**Try it**
Reproduce, from the lines below, exactly the stretch that begins at the line containing "Student: In the" and ends at the line containing "Tutor: No, a", both included.

══ Supplied data ══

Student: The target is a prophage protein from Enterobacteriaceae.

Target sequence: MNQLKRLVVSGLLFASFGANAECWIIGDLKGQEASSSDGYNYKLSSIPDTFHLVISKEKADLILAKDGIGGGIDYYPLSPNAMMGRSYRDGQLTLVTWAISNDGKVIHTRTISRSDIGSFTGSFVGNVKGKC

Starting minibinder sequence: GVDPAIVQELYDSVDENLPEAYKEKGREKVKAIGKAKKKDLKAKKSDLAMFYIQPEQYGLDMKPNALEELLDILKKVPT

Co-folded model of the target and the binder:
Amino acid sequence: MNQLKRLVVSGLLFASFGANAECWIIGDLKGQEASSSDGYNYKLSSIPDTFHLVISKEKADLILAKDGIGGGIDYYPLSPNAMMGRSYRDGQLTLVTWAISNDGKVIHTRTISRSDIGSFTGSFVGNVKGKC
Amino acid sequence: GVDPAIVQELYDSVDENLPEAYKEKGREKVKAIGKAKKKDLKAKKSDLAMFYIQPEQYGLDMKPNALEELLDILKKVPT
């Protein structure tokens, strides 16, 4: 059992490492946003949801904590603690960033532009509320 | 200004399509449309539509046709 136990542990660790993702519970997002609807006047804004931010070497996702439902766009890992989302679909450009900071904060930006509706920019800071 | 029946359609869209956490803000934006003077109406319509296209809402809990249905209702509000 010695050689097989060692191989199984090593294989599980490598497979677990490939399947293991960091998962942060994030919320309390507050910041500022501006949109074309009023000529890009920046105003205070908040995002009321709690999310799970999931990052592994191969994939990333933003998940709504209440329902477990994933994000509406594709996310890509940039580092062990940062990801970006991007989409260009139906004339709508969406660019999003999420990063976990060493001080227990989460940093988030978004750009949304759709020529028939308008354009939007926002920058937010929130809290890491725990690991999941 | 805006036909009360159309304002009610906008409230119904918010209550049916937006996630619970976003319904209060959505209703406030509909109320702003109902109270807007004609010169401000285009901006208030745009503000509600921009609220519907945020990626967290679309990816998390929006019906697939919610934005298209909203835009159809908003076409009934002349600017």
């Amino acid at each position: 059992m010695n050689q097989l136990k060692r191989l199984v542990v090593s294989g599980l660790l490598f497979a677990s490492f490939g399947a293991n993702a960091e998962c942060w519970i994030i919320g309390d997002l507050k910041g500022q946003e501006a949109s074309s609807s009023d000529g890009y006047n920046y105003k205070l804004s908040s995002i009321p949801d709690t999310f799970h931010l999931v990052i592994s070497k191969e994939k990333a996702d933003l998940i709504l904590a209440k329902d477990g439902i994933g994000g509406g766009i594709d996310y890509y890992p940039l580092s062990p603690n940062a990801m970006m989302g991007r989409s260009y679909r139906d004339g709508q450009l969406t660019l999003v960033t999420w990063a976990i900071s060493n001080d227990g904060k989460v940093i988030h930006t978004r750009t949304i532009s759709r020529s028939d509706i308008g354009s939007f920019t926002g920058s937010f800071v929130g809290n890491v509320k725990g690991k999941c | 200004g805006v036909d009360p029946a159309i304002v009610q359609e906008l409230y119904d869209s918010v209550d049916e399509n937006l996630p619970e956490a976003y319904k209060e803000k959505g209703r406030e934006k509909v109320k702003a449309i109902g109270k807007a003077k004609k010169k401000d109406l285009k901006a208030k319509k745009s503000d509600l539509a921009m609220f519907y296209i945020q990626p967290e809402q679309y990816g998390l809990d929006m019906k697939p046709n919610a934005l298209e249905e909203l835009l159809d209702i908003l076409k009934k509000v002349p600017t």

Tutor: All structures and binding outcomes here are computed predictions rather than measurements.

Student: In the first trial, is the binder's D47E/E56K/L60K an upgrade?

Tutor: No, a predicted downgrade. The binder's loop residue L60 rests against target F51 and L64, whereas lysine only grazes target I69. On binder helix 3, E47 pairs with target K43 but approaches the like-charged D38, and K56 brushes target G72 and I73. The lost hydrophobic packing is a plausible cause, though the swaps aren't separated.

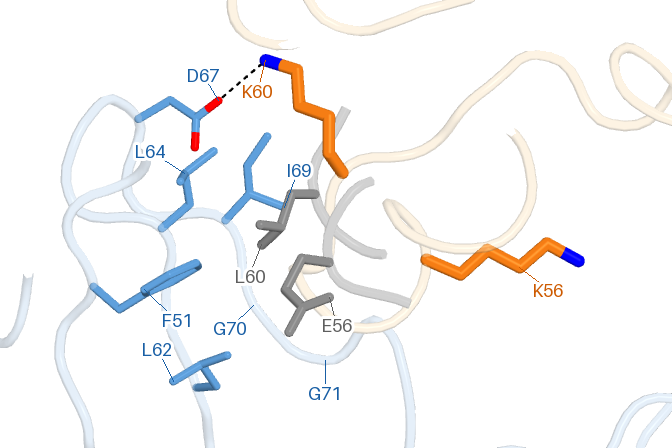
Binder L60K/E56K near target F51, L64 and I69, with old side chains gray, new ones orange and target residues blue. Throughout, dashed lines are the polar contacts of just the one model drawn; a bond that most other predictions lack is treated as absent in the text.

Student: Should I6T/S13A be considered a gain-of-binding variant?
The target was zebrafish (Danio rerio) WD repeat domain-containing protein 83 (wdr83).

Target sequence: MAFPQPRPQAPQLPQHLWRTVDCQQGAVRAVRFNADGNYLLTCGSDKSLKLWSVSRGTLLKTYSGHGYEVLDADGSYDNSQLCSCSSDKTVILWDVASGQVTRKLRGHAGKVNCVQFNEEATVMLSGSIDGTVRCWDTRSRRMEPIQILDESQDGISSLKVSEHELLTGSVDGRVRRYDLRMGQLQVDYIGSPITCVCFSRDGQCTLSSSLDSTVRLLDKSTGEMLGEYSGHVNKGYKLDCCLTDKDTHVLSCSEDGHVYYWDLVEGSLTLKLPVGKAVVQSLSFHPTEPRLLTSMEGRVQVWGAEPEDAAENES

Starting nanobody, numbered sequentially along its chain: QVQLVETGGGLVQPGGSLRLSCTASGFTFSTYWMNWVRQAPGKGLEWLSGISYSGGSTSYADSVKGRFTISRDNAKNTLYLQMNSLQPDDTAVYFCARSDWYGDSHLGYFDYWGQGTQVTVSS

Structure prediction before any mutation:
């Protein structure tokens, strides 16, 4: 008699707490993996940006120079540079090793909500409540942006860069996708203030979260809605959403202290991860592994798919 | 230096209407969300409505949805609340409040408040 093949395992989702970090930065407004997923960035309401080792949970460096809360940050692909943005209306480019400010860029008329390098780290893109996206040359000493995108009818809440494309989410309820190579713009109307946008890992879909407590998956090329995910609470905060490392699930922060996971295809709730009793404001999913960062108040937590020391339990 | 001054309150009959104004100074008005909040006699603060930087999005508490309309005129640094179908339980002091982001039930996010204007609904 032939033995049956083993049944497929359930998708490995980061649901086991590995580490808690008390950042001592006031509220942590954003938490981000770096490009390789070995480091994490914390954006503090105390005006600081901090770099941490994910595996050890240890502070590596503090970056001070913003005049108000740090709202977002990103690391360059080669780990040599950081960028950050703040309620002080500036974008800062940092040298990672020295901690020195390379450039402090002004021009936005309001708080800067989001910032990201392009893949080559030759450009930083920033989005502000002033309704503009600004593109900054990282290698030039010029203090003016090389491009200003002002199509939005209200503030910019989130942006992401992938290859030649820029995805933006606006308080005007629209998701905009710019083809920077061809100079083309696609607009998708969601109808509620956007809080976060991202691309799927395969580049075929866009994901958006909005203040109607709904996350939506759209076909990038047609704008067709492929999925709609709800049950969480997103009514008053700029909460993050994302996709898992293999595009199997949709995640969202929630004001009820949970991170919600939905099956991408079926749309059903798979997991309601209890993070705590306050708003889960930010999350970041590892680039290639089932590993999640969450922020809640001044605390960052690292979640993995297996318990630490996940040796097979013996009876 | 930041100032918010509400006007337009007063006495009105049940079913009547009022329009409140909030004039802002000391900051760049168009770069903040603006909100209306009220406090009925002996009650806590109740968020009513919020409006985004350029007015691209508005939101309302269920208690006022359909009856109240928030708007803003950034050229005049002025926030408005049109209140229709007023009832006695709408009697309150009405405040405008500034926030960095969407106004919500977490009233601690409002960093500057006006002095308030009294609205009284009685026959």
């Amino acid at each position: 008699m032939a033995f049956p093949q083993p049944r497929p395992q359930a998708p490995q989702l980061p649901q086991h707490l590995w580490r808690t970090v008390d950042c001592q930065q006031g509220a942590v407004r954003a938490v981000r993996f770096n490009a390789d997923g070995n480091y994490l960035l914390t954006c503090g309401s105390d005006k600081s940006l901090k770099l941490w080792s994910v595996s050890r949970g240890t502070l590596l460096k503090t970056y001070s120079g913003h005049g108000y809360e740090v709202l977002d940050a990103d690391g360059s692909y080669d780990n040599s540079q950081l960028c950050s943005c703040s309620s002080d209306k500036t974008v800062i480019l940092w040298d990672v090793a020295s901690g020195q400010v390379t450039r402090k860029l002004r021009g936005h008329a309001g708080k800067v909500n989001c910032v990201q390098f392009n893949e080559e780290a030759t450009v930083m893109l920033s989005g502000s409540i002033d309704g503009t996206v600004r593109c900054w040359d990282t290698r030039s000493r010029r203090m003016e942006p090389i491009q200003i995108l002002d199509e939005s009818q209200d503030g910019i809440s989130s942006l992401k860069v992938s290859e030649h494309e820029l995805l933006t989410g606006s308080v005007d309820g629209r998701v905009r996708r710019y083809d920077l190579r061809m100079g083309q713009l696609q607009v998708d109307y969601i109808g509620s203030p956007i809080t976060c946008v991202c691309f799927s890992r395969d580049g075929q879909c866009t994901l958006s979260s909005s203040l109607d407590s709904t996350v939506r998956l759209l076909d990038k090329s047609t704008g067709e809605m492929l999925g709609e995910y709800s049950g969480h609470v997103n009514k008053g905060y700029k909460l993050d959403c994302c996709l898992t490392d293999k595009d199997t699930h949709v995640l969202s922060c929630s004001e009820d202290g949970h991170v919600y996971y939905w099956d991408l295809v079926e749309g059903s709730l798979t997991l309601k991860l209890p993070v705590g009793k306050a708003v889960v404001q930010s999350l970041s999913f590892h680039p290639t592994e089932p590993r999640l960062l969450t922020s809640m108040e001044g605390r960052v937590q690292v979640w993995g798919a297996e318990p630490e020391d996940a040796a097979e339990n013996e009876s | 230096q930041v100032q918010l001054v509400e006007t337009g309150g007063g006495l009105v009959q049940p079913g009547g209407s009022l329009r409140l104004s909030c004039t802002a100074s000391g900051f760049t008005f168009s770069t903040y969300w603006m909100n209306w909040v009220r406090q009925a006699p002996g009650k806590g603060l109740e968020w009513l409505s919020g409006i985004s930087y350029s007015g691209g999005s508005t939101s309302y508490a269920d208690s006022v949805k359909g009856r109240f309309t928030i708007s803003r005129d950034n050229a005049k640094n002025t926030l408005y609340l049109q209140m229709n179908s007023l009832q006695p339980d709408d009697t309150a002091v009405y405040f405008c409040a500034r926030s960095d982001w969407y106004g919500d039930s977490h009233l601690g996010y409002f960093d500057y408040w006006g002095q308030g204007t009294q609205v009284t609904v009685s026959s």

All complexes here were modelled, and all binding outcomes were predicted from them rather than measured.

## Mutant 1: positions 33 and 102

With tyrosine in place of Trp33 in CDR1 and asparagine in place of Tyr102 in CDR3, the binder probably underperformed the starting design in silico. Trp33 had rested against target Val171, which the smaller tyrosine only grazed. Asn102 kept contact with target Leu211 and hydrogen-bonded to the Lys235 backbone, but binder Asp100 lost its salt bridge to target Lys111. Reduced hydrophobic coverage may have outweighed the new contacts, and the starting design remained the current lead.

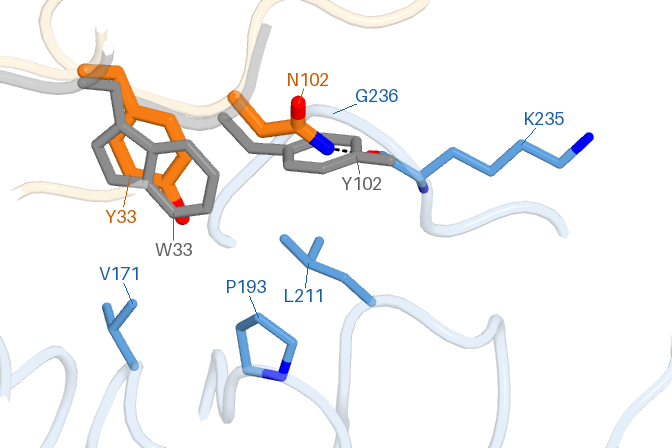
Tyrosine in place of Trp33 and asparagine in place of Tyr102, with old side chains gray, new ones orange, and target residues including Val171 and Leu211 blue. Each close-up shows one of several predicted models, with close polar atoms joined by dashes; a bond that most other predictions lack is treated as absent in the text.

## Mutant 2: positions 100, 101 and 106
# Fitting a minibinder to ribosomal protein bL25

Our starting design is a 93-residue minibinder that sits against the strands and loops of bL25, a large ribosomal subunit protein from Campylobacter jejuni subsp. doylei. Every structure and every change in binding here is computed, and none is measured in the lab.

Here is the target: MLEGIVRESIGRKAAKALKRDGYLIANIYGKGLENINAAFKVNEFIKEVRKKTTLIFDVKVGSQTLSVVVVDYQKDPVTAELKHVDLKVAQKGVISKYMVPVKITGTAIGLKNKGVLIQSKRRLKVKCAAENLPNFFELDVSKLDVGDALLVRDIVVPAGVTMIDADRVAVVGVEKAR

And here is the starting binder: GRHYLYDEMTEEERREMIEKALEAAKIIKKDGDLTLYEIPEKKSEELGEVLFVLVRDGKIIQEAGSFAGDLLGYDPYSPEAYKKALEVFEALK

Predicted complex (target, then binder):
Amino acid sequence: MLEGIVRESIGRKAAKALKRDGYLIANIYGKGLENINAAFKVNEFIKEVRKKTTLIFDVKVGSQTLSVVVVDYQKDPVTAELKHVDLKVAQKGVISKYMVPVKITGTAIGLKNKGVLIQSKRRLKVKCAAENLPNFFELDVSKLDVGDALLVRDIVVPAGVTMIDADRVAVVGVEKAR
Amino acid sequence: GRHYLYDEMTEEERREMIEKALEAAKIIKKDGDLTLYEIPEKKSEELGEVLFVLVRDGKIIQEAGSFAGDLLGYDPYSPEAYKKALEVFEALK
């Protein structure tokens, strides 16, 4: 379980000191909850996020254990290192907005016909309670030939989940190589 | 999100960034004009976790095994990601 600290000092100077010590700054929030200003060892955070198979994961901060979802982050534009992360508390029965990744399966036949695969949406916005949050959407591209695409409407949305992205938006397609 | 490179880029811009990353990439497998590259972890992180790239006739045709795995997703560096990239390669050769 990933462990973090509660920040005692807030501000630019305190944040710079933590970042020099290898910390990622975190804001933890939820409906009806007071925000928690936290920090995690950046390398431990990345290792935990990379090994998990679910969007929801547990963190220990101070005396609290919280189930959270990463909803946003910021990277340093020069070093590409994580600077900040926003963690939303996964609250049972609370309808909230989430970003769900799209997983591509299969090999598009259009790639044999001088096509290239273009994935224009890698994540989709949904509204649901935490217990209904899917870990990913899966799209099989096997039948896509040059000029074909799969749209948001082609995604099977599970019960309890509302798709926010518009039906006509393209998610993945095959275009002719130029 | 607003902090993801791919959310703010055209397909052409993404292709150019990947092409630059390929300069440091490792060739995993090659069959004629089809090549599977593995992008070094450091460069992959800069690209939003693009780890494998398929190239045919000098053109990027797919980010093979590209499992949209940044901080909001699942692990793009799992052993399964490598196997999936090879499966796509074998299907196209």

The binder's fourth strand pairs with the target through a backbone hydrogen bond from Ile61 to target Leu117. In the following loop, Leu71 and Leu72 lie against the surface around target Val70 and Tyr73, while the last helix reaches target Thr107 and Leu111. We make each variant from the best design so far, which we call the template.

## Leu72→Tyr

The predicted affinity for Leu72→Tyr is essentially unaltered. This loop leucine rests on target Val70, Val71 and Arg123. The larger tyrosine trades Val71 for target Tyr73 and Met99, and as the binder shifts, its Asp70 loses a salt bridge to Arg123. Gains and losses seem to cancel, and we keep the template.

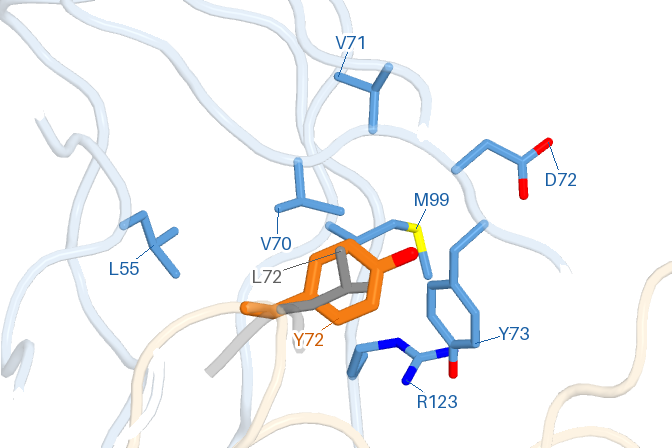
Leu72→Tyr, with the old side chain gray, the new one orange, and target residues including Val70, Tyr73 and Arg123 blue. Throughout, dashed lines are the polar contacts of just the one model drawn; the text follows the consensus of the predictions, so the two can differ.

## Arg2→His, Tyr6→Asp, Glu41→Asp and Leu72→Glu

═══

**Solution for this exercise**
Student: In the first trial, is the binder's D47E/E56K/L60K an upgrade?

Tutor: No, a predicted downgrade. The binder's loop residue L60 rests against target F51 and L64, whereas lysine only grazes target I69. On binder helix 3, E47 pairs with target K43 but approaches the like-charged D38, and K56 brushes target G72 and I73. The lost hydrophobic packing is a plausible cause, though the swaps aren't separated.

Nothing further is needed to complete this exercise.